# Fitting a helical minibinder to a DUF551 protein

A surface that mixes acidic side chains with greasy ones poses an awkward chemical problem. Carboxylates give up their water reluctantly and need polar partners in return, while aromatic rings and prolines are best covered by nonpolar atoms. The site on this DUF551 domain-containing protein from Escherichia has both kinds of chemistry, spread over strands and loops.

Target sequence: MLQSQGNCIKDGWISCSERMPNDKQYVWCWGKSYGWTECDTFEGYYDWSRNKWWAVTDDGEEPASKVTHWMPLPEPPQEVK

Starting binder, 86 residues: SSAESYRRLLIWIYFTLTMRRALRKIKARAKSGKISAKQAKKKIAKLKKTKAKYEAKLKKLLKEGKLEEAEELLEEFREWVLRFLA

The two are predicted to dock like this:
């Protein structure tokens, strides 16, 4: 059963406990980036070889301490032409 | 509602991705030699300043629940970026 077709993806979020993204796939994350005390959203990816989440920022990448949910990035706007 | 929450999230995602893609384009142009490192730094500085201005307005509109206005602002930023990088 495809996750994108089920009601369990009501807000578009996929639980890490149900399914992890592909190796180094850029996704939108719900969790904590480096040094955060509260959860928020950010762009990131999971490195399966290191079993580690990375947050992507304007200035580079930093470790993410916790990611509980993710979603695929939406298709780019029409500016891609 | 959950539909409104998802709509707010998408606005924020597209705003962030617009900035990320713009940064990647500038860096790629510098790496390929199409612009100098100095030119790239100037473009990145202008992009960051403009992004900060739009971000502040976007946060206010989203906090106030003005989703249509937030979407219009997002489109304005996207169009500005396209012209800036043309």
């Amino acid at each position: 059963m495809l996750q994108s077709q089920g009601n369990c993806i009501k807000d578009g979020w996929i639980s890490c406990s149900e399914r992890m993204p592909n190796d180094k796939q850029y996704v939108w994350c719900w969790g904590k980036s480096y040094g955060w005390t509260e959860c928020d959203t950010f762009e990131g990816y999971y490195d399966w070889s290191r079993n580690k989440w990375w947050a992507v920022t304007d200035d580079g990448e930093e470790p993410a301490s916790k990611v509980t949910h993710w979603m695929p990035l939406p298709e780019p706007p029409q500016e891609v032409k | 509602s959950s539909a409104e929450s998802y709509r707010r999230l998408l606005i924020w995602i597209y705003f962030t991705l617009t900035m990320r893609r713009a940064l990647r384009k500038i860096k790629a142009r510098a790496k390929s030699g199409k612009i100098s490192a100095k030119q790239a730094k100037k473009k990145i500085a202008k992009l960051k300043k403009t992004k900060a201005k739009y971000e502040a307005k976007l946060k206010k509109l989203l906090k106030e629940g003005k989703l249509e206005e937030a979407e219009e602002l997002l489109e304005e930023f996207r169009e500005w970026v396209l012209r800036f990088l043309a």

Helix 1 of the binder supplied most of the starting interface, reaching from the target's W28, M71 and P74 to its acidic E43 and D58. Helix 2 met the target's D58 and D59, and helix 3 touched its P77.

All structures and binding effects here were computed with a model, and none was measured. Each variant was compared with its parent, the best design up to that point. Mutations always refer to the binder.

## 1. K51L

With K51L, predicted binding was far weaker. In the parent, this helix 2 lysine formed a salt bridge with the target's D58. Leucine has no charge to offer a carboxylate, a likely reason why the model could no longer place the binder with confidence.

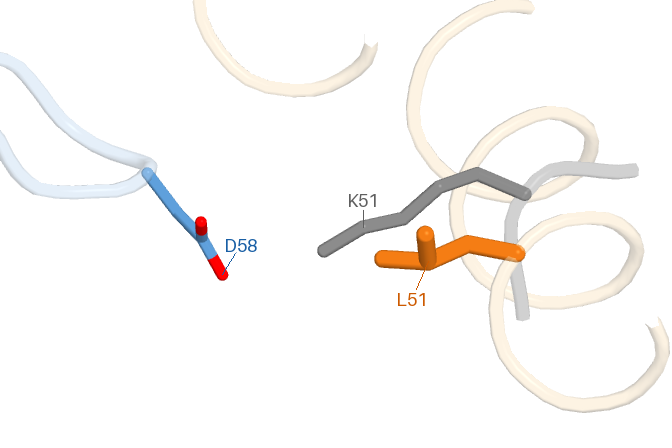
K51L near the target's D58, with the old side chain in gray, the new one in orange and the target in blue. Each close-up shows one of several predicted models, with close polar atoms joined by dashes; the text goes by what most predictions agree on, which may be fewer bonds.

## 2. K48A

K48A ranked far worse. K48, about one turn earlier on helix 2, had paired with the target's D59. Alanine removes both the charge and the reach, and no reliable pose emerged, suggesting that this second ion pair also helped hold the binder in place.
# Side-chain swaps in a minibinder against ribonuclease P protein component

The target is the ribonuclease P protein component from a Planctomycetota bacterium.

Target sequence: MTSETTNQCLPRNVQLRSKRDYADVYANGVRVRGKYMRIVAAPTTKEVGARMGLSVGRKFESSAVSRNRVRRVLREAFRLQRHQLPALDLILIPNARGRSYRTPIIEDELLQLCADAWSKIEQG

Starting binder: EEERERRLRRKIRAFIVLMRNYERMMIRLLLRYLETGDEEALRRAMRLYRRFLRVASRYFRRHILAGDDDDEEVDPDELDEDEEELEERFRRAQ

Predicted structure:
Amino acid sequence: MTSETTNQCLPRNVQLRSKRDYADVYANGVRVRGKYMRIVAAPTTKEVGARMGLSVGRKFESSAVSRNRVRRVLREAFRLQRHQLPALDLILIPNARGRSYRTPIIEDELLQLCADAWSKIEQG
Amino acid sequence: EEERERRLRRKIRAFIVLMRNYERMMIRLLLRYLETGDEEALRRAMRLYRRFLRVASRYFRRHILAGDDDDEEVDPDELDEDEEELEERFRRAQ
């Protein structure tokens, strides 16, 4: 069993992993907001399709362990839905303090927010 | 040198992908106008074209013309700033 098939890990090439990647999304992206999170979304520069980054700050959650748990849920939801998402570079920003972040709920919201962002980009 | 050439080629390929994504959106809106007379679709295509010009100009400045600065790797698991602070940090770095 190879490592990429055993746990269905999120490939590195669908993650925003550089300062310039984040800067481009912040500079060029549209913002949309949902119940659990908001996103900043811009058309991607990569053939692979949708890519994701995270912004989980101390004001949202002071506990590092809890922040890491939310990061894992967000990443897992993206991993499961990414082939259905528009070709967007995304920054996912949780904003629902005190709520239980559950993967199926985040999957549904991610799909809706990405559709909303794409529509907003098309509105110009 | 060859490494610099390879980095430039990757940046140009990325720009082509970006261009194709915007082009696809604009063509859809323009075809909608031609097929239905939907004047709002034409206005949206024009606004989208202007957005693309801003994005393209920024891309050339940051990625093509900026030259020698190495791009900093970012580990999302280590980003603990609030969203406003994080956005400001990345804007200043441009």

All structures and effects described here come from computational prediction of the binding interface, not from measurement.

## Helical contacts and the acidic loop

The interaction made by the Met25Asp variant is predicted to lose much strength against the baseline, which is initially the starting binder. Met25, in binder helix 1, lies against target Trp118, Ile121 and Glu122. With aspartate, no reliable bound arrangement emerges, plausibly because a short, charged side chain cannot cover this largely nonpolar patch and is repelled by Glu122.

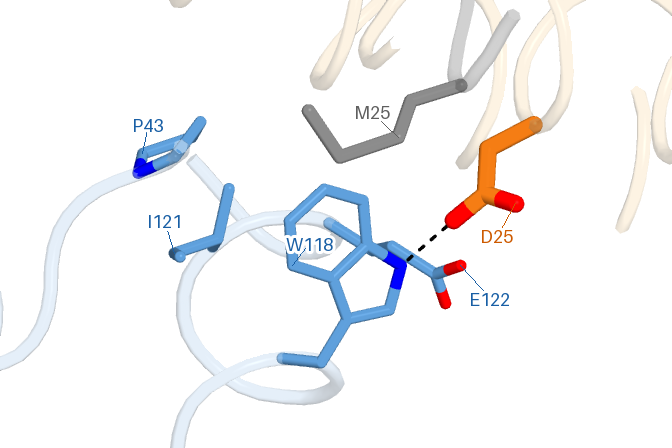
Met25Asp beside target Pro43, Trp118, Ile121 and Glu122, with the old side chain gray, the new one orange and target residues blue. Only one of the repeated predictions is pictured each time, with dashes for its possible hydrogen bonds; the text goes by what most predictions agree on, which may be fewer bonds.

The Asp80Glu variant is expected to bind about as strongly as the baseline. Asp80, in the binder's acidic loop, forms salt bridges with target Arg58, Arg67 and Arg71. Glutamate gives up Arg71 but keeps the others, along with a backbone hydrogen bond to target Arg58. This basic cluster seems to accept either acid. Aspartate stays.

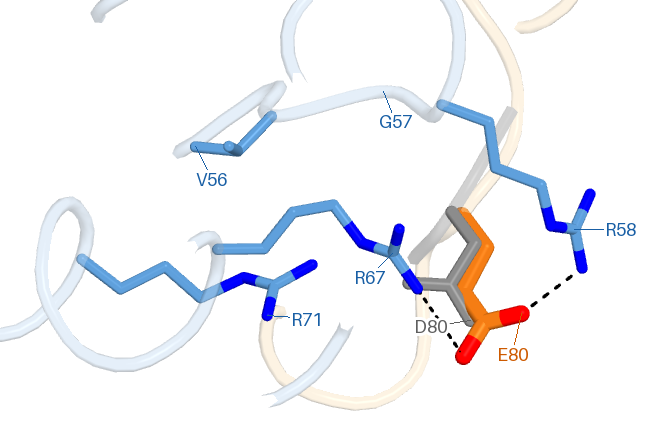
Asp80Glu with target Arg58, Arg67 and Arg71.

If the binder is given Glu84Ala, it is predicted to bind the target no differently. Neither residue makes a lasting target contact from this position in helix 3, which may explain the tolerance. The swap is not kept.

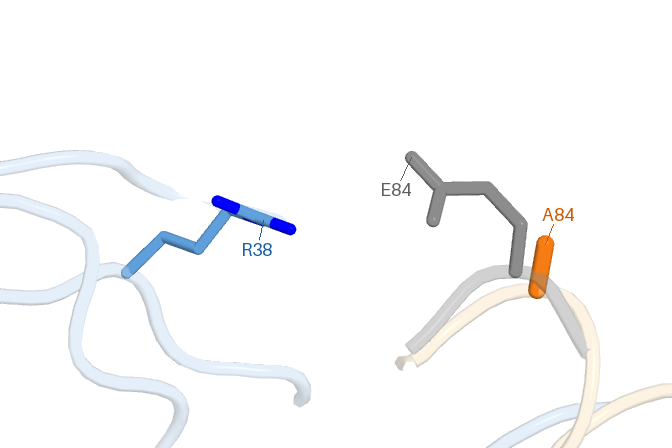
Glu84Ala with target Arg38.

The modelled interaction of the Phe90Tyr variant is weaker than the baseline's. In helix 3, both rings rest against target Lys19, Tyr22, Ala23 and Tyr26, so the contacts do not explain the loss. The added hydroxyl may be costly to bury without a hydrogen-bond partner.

========

ACTION ITEM: Every line holding the word "EEERERRLRRKIRAFIVLMRNYERMMIRLLLRYLETGDEEALRRAMRLYRRFLRVASRYFRRHILAGDDDDEEVDPDELDEDEEELEERFRRAQ" should be copied out of the records above.

TASK RESPONSE:
Starting binder: EEERERRLRRKIRAFIVLMRNYERMMIRLLLRYLETGDEEALRRAMRLYRRFLRVASRYFRRHILAGDDDDEEVDPDELDEDEEELEERFRRAQ
Amino acid sequence: EEERERRLRRKIRAFIVLMRNYERMMIRLLLRYLETGDEEALRRAMRLYRRFLRVASRYFRRHILAGDDDDEEVDPDELDEDEEELEERFRRAQ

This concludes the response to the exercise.